Another point John makes in his post is a common one made with respect to street photography, which is to get permission from your subject before snapping the shutter. Although I generally agree with this, I do think it often depends on the circumstances. There are situations where it’s definitely most appropriate to get your subject’s acknowledgement, particularly if it’s a portrait-type image. But what about those times when what you’re wanting to capture is people going about their daily lives, without awareness of the camera? Personally I think there’s many times when it’s perfectly acceptable to photograph people in public situations without asking their permission. The problem is that the line between the times when it’s appropriate to photograph someone without asking and the times when you should ask can be rather blurry. I can’t say that I always know where that line is. In the image below, I was standing in plain sight taking a picture. The gentleman smoking simply ignored me so I took that for implicit approval. I think the most important thing to remember here is something another photographer, I think it was Chase Jarvis, said (and I’m paraphrasing): Always respect your subject and never present them in a way that would be embarrassing or humiliating.
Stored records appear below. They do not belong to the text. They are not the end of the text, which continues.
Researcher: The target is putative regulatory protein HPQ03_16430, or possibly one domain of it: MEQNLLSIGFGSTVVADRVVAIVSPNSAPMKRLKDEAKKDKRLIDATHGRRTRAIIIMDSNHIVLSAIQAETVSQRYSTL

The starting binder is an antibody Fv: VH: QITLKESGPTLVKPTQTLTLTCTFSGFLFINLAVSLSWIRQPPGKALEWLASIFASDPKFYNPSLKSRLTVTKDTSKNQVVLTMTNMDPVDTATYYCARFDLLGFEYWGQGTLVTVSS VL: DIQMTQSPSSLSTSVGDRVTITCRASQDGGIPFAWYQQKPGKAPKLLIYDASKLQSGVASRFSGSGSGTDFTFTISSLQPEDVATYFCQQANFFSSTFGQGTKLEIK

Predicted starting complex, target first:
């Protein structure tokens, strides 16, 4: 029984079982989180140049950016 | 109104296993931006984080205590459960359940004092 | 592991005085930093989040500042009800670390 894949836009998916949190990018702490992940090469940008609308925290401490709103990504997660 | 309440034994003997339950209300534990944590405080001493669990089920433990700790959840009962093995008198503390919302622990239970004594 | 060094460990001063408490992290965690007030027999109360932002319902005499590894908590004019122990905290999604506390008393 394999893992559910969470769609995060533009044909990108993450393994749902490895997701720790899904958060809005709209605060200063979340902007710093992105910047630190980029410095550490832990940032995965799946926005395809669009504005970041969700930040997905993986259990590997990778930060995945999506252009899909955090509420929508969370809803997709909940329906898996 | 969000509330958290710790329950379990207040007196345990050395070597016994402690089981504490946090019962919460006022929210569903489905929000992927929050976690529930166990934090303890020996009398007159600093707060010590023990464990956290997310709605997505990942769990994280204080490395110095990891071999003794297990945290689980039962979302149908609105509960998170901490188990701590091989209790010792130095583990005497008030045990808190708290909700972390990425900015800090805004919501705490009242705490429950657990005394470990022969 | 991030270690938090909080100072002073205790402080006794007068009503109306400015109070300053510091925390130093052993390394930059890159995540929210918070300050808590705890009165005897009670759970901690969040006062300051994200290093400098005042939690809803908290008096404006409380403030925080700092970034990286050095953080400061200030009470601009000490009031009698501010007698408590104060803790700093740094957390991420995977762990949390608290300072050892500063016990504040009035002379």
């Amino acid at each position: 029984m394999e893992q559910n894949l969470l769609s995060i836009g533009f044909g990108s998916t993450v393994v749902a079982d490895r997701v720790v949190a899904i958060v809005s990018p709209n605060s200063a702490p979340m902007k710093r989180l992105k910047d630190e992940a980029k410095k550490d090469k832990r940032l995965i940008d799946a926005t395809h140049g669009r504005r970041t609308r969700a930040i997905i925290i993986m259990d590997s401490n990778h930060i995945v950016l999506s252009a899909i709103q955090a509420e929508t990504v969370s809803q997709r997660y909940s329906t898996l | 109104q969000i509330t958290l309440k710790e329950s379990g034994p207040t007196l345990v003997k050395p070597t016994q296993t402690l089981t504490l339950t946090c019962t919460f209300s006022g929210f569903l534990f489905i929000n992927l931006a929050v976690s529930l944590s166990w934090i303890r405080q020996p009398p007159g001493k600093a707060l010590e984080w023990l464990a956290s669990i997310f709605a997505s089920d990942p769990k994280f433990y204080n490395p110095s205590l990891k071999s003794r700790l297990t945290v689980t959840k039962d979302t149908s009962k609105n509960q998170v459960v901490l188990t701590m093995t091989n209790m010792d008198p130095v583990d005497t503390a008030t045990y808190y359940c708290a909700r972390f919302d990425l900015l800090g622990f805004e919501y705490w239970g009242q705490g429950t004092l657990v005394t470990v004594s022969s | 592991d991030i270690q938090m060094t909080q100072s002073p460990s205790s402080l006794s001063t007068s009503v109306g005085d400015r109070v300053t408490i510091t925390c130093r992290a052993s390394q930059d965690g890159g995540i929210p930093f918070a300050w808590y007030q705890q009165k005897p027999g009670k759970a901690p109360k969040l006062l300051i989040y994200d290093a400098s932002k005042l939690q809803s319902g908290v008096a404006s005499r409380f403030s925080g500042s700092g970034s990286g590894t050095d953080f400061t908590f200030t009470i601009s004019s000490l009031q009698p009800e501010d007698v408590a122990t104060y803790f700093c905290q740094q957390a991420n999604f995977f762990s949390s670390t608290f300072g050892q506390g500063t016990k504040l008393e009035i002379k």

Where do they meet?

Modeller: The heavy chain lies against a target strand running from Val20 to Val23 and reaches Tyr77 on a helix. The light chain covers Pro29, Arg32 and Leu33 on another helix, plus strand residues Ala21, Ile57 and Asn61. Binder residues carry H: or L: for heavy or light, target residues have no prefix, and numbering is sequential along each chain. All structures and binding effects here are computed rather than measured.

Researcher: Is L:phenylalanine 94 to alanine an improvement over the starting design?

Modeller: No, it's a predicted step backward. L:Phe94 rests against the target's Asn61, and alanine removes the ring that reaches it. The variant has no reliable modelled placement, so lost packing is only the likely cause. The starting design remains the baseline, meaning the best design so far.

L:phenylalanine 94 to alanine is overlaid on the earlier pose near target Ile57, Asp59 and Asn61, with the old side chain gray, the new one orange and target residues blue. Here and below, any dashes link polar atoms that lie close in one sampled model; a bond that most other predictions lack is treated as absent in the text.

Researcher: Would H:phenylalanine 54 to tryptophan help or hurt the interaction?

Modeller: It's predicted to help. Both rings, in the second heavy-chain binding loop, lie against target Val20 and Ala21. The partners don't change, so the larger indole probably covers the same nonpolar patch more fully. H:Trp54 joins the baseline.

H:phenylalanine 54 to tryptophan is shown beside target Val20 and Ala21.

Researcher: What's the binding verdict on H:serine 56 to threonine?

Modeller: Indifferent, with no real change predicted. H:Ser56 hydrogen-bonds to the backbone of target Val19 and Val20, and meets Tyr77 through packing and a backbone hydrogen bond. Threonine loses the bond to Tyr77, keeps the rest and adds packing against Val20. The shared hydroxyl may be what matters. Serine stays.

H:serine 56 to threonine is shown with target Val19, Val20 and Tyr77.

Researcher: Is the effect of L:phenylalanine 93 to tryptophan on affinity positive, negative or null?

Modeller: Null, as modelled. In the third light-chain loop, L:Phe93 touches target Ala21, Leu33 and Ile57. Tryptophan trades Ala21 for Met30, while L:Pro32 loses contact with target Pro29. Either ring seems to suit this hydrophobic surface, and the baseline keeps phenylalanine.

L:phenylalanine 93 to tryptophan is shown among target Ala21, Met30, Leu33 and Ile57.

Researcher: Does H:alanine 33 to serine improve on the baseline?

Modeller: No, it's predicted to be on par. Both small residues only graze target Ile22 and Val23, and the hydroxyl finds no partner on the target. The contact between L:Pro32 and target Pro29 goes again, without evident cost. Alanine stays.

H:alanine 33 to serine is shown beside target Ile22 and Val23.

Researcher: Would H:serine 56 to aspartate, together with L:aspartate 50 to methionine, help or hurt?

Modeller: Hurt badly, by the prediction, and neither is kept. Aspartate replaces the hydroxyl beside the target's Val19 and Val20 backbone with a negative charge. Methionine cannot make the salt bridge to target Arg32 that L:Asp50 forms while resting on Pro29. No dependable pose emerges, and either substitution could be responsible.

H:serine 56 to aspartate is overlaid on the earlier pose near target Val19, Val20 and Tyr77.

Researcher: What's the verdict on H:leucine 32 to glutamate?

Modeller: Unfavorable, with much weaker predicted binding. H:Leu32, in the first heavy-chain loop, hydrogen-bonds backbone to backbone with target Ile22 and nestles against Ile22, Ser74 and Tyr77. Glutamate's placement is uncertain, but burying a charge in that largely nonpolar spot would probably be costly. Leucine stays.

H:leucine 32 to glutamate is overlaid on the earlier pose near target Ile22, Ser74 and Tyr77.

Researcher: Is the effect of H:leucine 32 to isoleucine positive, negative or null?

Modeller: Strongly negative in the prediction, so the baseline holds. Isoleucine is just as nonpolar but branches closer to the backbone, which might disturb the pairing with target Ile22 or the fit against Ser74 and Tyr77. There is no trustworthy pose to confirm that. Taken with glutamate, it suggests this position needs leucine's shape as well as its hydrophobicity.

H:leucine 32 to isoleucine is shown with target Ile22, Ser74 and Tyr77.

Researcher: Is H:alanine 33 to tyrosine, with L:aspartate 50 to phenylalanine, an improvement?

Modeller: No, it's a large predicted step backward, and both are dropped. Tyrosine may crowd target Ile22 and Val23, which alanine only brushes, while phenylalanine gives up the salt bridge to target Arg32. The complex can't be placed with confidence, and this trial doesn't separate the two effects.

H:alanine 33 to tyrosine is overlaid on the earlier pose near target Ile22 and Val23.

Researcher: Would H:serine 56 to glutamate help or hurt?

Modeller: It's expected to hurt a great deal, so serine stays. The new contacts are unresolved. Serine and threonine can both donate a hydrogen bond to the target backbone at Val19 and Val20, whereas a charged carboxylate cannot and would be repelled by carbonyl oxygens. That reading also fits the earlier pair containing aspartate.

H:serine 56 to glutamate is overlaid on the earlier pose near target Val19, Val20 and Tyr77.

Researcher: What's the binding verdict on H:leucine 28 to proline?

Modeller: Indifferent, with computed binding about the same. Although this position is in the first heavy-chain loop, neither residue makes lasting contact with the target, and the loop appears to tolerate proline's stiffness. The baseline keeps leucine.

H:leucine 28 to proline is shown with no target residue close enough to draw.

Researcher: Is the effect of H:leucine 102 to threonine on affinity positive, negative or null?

After the crowds are gone at Pike Place Market, Seattle, USA - Canon 6D, f/2.8, 1/40 s, ISO 2500

After the crowds are gone at Pike Place Market, Seattle, USA
Canon 6D, f/2.8, 1/40 s, ISO 2500

Also posted in Photography, Seattle, Street Tagged , , |

Portraits of a Balinese Cremation Ceremony

I recently spent a week in Bali, Indonesia, for a quick get-a-way. Travelling with a companion, photography was not the focus of this trip (sorry, bad pun). But the camera came with me most places, of course, and a few good images came home with me.

One of the joys of travelling for me is the surprises that often arise, unexpected events and unplanned cultural experiences, that make a visit to a place more than just a beach holiday. In this case it was stumbling upon a cremation ceremony for a member of a Balinese royal family. Unlike most of Indonesia, which is primarily Muslim, Balinese are predominantly Hindu and the custom is to cremate bodies after passing on to the other side. Still a caste society, the process and ceremony involved with cremation varies according the the caste level you are in. A lowly worker? You can look forward to your body being dumped into the ground and then five years later being dug up again to be burned in a mass cremation with all the other deceased workers.

If you are a member of a royal family, you get a much better send-off, such as the one for an Ubud royal family member who had passed away back in February. The body had been stored for two months until the ceremony could be organized and take place in May. A number of processional floats were constructed by volunteer community members, the primary one being an elaborately decorated bamboo tower close to three storeys tall on which the body was loaded and then carried to the burning grounds. After cremation, the ashes were to be given to the family to be spread in the sea. The procession and burning were public events; however, the water gods were apparently not happy with the fire gods this day and during the procession it began raining…hard, as it is often wont to do in the tropics. These are some portraits of participants and observers I was able to get before the skies opened up.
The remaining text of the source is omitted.